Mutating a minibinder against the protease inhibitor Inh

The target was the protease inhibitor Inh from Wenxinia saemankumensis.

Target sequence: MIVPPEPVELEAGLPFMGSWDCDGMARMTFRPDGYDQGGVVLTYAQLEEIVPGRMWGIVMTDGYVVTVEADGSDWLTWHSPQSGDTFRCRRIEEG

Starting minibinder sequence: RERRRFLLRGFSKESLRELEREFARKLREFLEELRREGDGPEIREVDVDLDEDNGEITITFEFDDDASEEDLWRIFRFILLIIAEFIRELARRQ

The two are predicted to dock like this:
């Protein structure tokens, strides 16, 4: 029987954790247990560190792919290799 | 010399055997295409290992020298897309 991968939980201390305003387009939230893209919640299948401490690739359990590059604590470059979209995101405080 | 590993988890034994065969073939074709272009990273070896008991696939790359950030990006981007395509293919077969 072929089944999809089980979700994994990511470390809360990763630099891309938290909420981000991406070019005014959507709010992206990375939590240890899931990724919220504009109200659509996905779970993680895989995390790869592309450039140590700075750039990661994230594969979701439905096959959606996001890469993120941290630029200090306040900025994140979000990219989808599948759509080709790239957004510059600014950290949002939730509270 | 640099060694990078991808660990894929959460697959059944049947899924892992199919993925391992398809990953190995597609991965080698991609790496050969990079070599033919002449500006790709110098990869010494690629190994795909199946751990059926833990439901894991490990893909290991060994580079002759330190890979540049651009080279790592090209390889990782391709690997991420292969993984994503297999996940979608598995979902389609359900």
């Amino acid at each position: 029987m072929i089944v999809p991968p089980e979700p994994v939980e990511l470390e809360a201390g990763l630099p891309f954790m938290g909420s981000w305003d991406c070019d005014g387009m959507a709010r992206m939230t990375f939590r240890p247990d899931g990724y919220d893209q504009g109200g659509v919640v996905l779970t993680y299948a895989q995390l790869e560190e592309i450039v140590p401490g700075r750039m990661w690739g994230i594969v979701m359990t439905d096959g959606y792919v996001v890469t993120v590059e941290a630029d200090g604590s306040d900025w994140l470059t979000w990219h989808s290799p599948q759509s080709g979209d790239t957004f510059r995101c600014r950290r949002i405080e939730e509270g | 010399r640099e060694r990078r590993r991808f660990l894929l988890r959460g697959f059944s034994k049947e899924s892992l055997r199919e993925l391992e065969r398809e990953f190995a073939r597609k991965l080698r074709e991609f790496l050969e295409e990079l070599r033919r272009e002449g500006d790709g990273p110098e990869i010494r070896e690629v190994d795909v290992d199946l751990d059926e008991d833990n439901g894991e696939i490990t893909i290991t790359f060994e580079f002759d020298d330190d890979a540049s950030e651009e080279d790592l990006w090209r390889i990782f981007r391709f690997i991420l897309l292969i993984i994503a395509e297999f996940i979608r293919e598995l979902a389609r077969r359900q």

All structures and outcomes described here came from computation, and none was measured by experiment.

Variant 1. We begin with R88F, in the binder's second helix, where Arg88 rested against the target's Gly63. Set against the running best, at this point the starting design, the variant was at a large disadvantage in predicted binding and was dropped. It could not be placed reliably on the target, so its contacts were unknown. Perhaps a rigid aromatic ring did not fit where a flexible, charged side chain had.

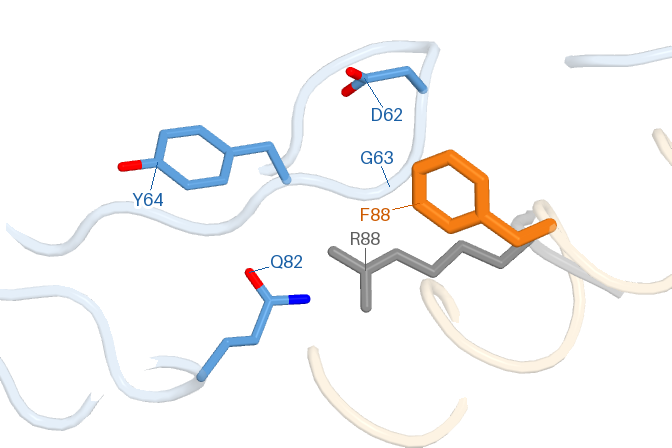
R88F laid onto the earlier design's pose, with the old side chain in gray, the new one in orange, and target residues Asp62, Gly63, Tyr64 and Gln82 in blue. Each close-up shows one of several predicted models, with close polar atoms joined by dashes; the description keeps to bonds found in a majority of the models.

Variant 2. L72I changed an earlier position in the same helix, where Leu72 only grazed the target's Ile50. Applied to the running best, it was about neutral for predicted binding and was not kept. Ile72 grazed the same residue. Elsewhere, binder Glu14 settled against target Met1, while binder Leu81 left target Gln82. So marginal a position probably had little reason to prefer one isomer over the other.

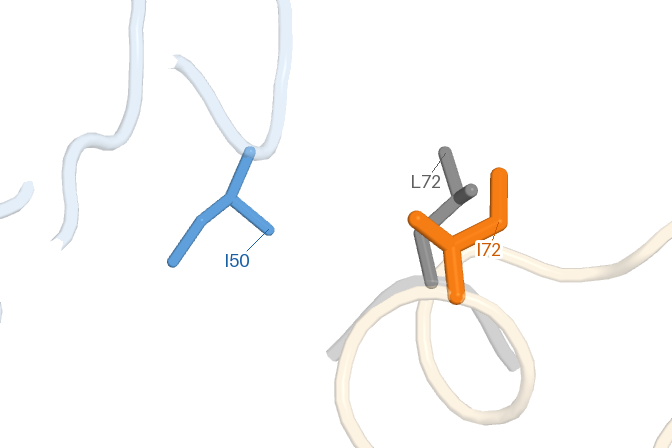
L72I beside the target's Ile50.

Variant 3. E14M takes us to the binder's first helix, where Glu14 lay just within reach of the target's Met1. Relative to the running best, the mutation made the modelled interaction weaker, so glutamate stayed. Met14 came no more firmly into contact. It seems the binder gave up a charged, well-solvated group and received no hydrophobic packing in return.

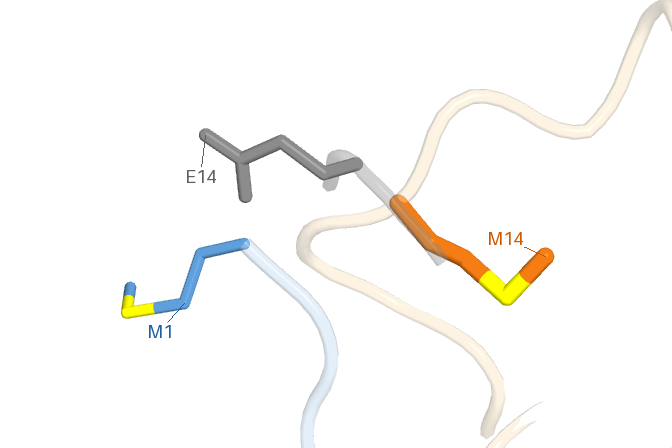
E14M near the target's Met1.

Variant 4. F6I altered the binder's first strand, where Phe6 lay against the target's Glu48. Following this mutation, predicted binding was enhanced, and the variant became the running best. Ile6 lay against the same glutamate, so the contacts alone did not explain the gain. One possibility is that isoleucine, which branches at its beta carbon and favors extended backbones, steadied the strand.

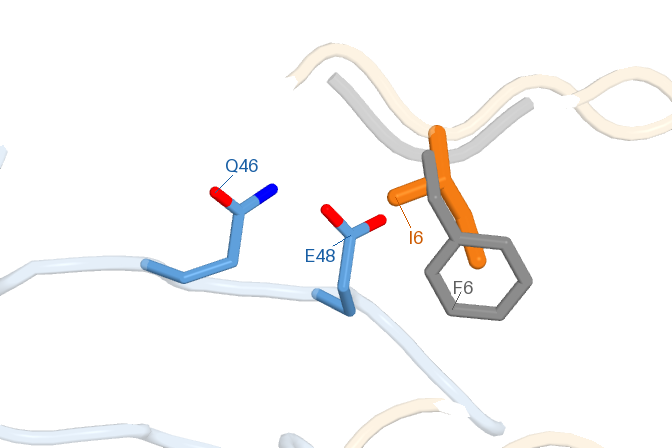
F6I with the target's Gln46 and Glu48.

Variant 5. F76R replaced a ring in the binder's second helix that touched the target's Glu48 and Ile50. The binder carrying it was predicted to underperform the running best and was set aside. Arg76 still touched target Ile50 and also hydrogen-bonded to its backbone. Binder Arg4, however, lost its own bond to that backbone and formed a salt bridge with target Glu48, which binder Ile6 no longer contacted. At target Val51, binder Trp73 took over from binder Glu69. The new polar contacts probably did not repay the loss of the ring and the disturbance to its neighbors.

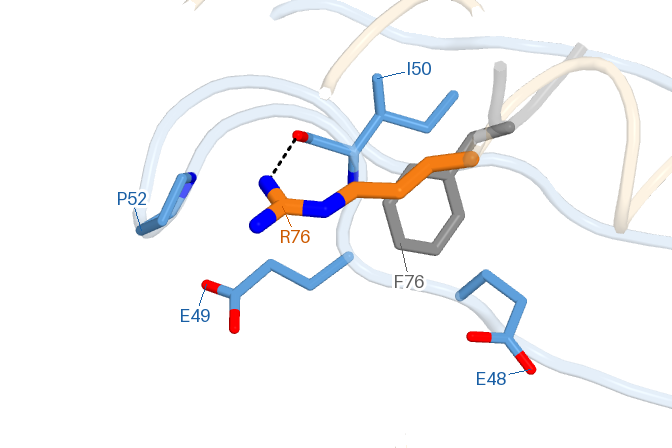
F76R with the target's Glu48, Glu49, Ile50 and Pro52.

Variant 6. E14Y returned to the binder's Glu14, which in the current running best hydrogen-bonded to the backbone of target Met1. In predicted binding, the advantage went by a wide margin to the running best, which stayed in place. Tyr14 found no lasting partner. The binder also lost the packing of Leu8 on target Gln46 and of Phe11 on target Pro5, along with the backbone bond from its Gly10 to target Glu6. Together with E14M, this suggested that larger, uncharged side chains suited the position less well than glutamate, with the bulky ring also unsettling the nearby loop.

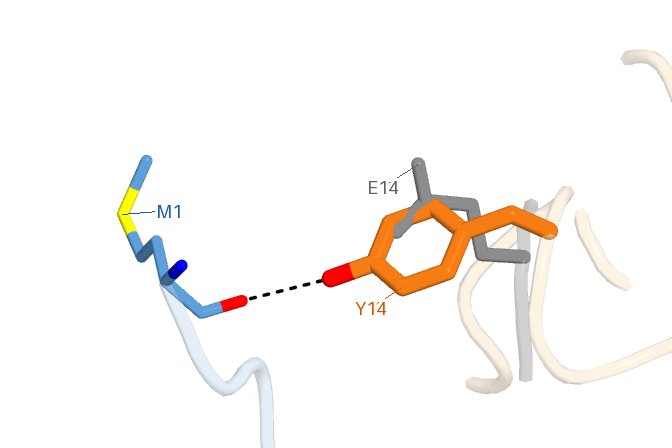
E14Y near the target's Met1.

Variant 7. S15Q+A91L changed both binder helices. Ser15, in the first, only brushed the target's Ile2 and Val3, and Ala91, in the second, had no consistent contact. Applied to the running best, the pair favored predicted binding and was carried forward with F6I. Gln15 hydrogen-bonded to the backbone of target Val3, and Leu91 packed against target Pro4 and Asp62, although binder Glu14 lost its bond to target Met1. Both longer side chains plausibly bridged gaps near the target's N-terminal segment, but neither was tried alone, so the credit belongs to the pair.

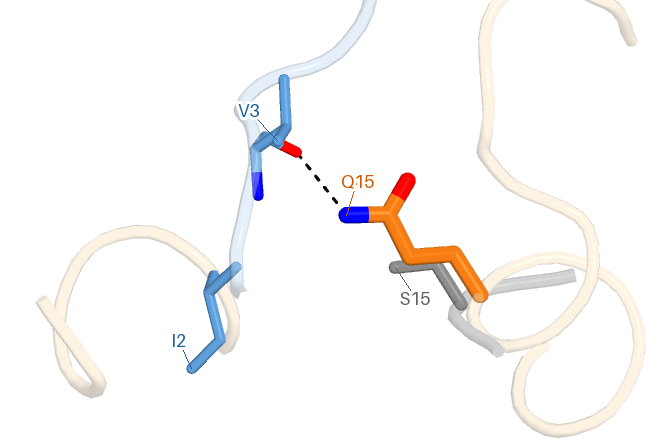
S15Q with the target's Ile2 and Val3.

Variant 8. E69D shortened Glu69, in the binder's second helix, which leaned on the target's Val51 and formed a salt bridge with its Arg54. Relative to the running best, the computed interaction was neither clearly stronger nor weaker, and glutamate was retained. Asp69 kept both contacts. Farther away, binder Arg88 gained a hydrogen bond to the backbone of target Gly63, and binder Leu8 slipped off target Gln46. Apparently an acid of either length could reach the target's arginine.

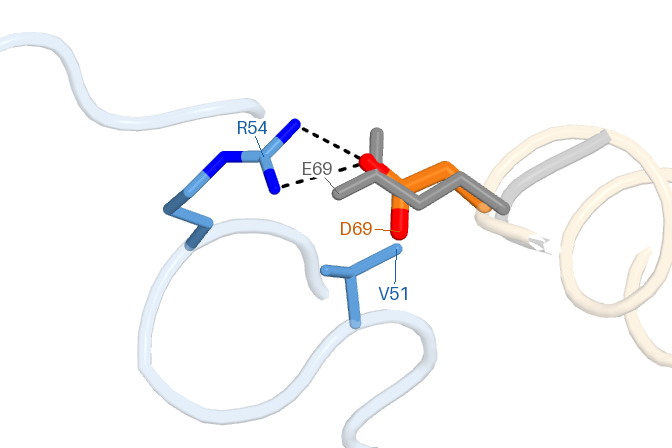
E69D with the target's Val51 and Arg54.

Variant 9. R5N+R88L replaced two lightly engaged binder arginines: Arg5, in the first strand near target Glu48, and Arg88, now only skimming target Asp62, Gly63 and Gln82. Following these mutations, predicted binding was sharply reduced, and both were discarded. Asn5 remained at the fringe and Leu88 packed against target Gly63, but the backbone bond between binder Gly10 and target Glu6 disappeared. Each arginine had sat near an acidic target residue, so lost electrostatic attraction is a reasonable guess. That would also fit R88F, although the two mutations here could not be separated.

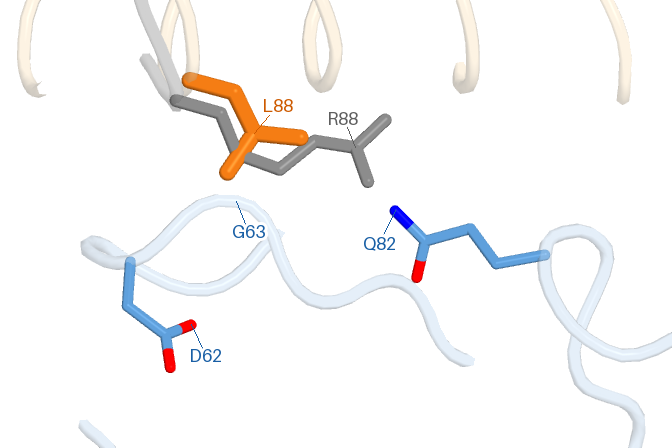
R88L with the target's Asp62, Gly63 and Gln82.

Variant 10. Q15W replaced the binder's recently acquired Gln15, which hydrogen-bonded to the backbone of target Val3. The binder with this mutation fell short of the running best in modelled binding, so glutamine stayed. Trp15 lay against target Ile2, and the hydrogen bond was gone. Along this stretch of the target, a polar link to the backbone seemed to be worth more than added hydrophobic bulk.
════════════════════
* BRIEF
The expected answer is every line in the data above that carries the string "Applied".

* RESPONSE FOR THIS EXERCISE
Variant 2. L72I changed an earlier position in the same helix, where Leu72 only grazed the target's Ile50. Applied to the running best, it was about neutral for predicted binding and was not kept. Ile72 grazed the same residue. Elsewhere, binder Glu14 settled against target Met1, while binder Leu81 left target Gln82. So marginal a position probably had little reason to prefer one isomer over the other.
Variant 7. S15Q+A91L changed both binder helices. Ser15, in the first, only brushed the target's Ile2 and Val3, and Ala91, in the second, had no consistent contact. Applied to the running best, the pair favored predicted binding and was carried forward with F6I. Gln15 hydrogen-bonded to the backbone of target Val3, and Leu91 packed against target Pro4 and Asp62, although binder Glu14 lost its bond to target Met1. Both longer side chains plausibly bridged gaps near the target's N-terminal segment, but neither was tried alone, so the credit belongs to the pair.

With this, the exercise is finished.